Regarding the correlation of tumor circ_0001742 expression with survival profiles in cancers, there is no study reported yet. In order to explore the predictive value of circ_0001742 in prognosis in TSCC patients, we compared the survival profiles in patients with different circ_0001742 expression and observed that tumor circ_0001742 expression was negatively associated with OS, and more importantly, higher tumor circ_0001742 expression independently predicted decreased OS in TSCC patients. The possible reasons might include that (a) considering the previous founding that higher tumor circ_0001742 expression was associated with increased T stage and N stage, and the observation that higher T stage and N stage were independent predictive factors for reduced OS in TSCC patients, high tumor circ_0001742 expression might be correlated with poor prognosis via interacting with T and N stages. (b) Circ_0001742 might promote TSCC cell proliferation, invasion, and migration via targeting miR‐634, which enhanced tumor growth and metastasis of TSCC, and thereby led to tumor recurrence and lymph node metastasis; therefore, higher tumor circ_0001742 expression independently predicted decreased OS in TSCC patients.

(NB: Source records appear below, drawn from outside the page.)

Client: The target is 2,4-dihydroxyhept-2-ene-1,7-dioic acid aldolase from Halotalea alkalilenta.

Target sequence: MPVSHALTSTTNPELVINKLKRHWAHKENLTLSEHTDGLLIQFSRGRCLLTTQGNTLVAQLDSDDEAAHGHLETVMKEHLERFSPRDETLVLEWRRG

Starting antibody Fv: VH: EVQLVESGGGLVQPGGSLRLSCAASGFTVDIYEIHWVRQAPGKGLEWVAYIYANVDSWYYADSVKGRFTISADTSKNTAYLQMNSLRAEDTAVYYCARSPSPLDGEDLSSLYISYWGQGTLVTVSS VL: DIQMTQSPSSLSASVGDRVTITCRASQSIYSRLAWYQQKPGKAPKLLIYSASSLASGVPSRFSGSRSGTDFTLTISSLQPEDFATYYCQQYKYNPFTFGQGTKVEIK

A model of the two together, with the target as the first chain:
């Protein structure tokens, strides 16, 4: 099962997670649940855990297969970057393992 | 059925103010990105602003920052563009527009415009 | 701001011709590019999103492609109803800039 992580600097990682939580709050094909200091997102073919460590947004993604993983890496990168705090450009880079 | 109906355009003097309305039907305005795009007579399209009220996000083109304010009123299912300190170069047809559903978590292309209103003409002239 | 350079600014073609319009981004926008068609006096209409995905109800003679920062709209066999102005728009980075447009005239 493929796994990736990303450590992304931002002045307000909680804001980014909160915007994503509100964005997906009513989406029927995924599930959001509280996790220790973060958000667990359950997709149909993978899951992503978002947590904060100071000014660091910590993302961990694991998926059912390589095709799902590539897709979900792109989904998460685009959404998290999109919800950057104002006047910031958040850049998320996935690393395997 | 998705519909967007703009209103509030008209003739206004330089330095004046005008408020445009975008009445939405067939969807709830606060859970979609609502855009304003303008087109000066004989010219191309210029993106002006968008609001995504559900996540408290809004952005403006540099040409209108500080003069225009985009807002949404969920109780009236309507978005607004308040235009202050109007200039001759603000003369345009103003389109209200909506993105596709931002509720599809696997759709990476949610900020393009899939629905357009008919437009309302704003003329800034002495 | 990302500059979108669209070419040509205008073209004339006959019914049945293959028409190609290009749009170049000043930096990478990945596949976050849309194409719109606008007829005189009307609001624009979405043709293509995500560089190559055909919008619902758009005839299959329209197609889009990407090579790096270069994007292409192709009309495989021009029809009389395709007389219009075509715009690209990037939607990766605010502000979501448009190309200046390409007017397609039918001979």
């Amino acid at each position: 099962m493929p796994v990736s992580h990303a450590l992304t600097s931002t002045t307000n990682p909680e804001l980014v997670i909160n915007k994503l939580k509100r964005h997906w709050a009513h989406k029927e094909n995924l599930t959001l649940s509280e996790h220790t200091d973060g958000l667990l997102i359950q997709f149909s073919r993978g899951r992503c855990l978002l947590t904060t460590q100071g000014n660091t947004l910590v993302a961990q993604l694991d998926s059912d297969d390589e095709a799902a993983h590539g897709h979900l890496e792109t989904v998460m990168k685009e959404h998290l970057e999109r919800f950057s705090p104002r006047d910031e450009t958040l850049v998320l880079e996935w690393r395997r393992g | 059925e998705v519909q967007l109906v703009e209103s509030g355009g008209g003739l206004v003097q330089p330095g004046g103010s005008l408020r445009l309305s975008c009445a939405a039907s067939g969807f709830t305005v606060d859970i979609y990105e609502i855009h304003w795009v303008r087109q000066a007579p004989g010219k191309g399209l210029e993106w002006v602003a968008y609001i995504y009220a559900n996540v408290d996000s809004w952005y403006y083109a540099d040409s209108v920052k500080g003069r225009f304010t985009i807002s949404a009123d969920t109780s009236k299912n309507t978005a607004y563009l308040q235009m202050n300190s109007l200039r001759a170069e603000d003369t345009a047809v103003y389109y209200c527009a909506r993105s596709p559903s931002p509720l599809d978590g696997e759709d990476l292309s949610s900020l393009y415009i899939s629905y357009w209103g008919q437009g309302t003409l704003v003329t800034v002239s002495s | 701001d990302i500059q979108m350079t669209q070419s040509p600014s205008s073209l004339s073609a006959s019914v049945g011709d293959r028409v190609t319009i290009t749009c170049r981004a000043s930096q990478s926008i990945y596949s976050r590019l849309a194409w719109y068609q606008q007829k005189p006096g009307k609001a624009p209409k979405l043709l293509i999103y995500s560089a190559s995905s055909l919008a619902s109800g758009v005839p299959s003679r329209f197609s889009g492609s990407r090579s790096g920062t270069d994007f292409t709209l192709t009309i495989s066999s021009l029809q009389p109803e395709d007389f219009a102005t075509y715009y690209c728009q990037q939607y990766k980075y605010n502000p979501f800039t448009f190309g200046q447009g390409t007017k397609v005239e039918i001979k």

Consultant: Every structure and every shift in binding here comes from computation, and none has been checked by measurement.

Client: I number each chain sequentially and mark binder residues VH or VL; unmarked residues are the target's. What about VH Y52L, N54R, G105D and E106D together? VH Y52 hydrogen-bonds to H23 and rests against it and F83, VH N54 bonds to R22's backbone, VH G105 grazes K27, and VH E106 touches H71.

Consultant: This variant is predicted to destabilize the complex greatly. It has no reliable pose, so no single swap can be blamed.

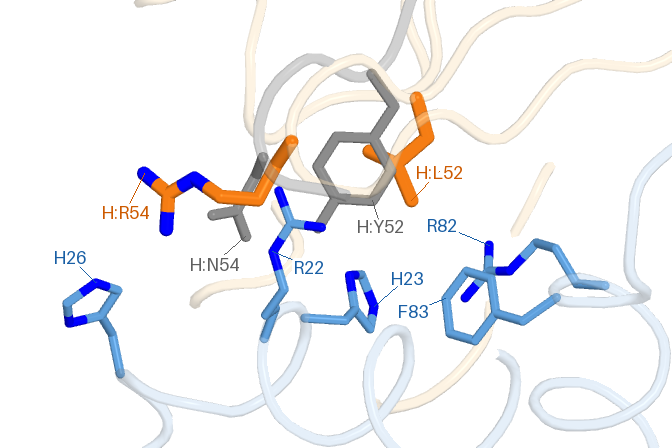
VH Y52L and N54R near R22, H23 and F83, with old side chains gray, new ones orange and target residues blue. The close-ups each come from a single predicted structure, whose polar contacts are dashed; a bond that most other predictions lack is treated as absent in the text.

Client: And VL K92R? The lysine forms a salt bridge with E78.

There existed some limitations in our study. (a) As our study was a single‐center retrospective study, some selection bias might exist, and further prospective study was needed for validating the clinical value of circ_0001742 in TSCC management. (b) As we excluded the patients with relapsed or secondary TSCC or history of neoadjuvant therapy to avoid confounding factors, therefore, the role of circ_0001742 in those patients needed further exploration. (c) Given that our study was a retrospective study, and considering the fact that majority of the patients included were not local patients, it was difficult to obtain accurate disease‐free survival data, and further study detecting the association of tumor circ_0001742 expression with disease‐free survival was needed to investigate circ_0001742 role as a potential prognostic marker. (d) Considering that circ_0001742 is involved in the TSCC progression via targeting miR‐634, it was meaningful to study the role of circ_0001742/miR‐634 axis in the TSCC management. (e) The underlying molecular mechanism of circ_0001742 in regulating TSCC tumor progression was not involved in the present study, which needed further cellular experiments to validate.

In conclusion, circ_0001742 is upregulated, associates with advanced TNM stage, and predicts unfavorable OS independently in TSCC patients, providing evidence that circ_0001742 has potential to be a biomarker, which could bring benefit to the follow‐up surveillance and the survival prognosis in TSCC management.

CONFLICT OF INTEREST

The authors declare that they have no conflicts of interest.